Frequently asked questions

What is a strangle on PSR?
A strangle on PSR is the strangle strategy applied to PSR (etf). The strategy is structurally neutral / high-volatility (long premium, OTM): A long strangle buys an OTM call and an OTM put at offset strikes, cheaper than a straddle but requiring a larger underlying move to profit since both wings start out-of-the-money. With PSR etf trading near $99.56, the strikes shown on this page are snapped to the nearest listed PSR chain strike and the premiums come straight from the end-of-day bid/ask midpoint.
How are PSR strangle max profit and max loss calculated?
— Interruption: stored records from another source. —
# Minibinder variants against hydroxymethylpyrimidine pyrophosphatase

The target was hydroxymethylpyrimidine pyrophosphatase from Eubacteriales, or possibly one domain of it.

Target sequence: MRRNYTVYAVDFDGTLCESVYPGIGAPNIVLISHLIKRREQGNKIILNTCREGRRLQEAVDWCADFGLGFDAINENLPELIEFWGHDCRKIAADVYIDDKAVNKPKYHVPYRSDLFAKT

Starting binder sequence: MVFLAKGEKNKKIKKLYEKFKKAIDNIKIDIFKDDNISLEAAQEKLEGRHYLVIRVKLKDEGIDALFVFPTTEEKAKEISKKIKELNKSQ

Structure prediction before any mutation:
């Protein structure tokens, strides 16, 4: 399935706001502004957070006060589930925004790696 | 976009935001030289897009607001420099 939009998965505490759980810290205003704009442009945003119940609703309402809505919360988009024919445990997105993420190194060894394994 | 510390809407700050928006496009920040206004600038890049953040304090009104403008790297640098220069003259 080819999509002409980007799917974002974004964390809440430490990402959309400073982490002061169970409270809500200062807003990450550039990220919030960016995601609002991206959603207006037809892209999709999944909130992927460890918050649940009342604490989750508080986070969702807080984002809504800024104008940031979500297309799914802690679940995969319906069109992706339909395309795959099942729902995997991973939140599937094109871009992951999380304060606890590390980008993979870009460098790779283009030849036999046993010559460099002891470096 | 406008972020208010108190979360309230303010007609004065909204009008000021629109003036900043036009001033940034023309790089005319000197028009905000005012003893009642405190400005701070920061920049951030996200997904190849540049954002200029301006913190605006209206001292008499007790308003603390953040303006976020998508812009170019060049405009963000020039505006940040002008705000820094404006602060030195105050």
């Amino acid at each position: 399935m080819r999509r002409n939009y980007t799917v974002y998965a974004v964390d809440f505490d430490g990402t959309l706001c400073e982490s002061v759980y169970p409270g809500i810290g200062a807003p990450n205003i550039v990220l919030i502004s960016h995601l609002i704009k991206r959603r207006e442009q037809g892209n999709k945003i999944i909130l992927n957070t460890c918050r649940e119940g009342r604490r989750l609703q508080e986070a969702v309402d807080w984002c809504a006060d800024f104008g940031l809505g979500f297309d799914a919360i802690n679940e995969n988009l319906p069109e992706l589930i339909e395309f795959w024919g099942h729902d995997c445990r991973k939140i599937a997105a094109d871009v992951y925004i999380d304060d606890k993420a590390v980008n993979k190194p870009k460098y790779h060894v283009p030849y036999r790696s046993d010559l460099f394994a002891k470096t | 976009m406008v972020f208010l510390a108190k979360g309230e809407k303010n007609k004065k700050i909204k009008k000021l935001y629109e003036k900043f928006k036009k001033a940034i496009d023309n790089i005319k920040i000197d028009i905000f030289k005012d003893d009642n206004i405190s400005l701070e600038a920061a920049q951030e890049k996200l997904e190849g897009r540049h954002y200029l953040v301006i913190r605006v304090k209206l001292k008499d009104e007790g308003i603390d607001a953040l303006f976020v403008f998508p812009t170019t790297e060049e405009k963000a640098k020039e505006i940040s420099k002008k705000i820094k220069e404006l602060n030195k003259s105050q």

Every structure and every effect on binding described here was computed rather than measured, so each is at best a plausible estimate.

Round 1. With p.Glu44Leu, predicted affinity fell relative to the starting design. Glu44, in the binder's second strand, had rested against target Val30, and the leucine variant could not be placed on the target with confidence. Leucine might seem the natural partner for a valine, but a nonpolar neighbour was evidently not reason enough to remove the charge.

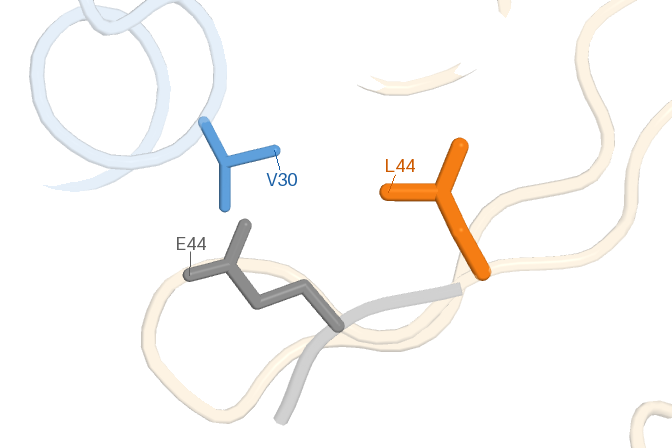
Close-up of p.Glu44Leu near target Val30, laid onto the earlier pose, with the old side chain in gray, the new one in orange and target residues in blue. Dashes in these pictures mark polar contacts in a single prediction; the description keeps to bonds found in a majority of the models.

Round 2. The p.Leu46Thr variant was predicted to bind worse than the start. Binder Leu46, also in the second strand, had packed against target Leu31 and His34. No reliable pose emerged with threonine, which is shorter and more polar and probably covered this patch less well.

Upside max profit is unbounded; downside max profit is bounded at the put strike minus the combined debit (reached at zero). Max loss equals the combined debit times 100 (reached anywhere between the two OTM strikes). Two breakevens at call-strike plus debit and put-strike minus debit. For the PSR strangle priced from the end-of-day chain at a 30-day expiry (ATM IV 15.20%), the computed maximum profit is unbounded per contract and the computed maximum loss is -$70.00 per contract. Live intraday quotes will differ as the chain moves through the trading session.
What is the breakeven for a PSR strangle?
The breakeven for the PSR strangle priced on this page is roughly $94.32 and $105.70 at expiration, derived from end-of-day chain premiums. Breakeven is the underlying price at which the strategy's P&L crosses zero ignoring transaction costs and assignment risk. The current PSR market-implied 1-standard-deviation expected move is approximately 4.36%; if the move sits well outside the breakeven distance, the structure's risk-reward becomes correspondingly tighter.
When should you consider a strangle on PSR?
Strangles on PSR are the cheaper cousin of the straddle - traders use them when they want a large directional move but are willing to give up the inner-strike sensitivity in exchange for a lower up-front debit on the PSR chain.
How does current PSR implied volatility affect this strangle?
PSR ATM IV is at 15.20% with IV rank near 7.56%, which is on the low end of its 1-year range. Premium-buying structures (long call, long put, debit spreads) are relatively cheap in this regime; premium-selling structures collect less credit per unit risk.